Z Bayernem jest trochę jak z bokserem, który w pierwszych rundach na granicy ryzyka podpuści przeciwnika, a finalnie i tak powala go na deski. Tegoroczna dominacja na krajowym podwórku to efekt umiejętnego zarządzania kryzysem i wybitnej dyspozycji jednostek.
Robert Lewandowski – główny ratownik
Wszelkie zarzuty o to, że nadmiernie gloryfikuje się rolę polskiego napastnika, są kompletnie nie na miejscu. Bez cienia wątpliwości trzeba to przyznać – bez kosmicznej formy strzeleckiej Bayern nie świętowałby już teraz zdobycia patery mistrzowskiej. Oczywiście, że duży wkład w sukces miał między innymi Thomas Muller, Joshua Kimmich czy Manuel Neuer. Rzecz jasna, ktoś musiał nosić „Lewemu” fortepian. Ale nie można umniejszać ogromnych zasług zawodnikowi, który na tę chwilę jest autorem blisko połowy dorobku bramkowego całej drużyny. 39 goli w 27 spotkaniach to wybitne osiągnięcie. Natomiast niezwykle istotne jest to, jaką „wagę” miały niektóre trafienia.

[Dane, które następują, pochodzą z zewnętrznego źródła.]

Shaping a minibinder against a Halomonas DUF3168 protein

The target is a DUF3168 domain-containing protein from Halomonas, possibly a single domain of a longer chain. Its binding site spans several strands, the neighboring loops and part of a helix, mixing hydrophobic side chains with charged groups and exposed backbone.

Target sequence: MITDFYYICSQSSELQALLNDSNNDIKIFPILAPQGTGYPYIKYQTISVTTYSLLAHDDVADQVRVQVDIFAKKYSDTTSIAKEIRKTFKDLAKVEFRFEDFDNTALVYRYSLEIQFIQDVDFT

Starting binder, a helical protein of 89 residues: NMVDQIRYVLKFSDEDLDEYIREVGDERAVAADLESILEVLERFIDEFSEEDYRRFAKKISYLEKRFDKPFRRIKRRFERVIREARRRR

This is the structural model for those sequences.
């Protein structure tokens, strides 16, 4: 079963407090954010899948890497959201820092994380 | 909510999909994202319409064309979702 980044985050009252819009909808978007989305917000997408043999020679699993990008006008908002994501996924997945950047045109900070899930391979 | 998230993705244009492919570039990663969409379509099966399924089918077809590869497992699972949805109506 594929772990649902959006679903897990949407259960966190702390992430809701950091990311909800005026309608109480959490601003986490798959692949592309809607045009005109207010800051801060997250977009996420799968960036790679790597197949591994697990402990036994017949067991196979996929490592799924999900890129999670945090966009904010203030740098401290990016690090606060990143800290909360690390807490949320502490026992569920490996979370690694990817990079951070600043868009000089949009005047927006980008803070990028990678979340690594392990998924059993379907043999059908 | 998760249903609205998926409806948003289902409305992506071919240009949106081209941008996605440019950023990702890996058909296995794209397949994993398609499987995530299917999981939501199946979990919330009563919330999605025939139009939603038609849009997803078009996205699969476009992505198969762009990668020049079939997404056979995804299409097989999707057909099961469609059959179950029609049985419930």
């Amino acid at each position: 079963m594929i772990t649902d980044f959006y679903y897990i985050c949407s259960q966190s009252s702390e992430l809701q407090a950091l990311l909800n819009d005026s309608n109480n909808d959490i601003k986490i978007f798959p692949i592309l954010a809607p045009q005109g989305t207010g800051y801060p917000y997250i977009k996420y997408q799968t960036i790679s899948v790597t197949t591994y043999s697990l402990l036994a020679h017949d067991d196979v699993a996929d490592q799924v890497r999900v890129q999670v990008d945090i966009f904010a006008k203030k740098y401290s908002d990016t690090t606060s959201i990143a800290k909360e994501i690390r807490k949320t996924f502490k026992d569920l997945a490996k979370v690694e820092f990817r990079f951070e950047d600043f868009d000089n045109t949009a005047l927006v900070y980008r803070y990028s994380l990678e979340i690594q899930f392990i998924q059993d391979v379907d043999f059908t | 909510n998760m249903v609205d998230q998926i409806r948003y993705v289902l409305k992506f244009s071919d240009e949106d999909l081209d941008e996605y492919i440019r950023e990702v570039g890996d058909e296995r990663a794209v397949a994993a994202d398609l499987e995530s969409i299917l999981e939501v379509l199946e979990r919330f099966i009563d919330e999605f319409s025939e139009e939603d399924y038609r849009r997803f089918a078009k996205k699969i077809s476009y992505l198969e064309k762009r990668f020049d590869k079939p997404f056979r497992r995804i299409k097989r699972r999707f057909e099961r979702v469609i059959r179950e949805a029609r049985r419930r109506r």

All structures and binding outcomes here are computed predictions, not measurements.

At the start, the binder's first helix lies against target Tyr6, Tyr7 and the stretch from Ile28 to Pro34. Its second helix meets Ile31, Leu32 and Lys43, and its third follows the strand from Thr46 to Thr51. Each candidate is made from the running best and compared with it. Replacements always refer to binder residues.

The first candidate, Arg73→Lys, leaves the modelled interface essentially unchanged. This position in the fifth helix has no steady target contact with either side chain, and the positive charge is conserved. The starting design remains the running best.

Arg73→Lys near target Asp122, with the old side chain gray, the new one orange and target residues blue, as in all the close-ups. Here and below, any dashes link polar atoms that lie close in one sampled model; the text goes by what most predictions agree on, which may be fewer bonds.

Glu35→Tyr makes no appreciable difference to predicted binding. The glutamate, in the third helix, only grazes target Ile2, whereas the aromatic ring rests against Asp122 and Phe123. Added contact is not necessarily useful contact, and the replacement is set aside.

Momentem przełomowym dla Bayernu był przedświąteczny mecz 13. kolejki z Bayerem Leverkusen. Przed tym spotkaniem Bawarczycy tracili punkt do liderujących „Aptekarzy”. Wcześniej zanotowali remisy z Werderem Brema i Unionem Berlin. Głębszy kryzys wisiał w powietrzu. Spotkanie na BayArena przez długi czas nie układało się po ich myśli. Gospodarze szybko objęli prowadzenie i już w pierwszej połowie powinni rozstrzygnąć losy rywalizacji. Jednak tuż przed przerwą wyrównał Lewandowski, a w ostatniej akacji meczu Polak-rodak wykorzystał błąd jednego z obrońców i rzutem na taśmę zapewnił swojej ekipie komplet punktów. Bayern nie miał prawa wygrać tego meczu, a co najlepsze, wskoczył wtedy na sam szczyt tabeli.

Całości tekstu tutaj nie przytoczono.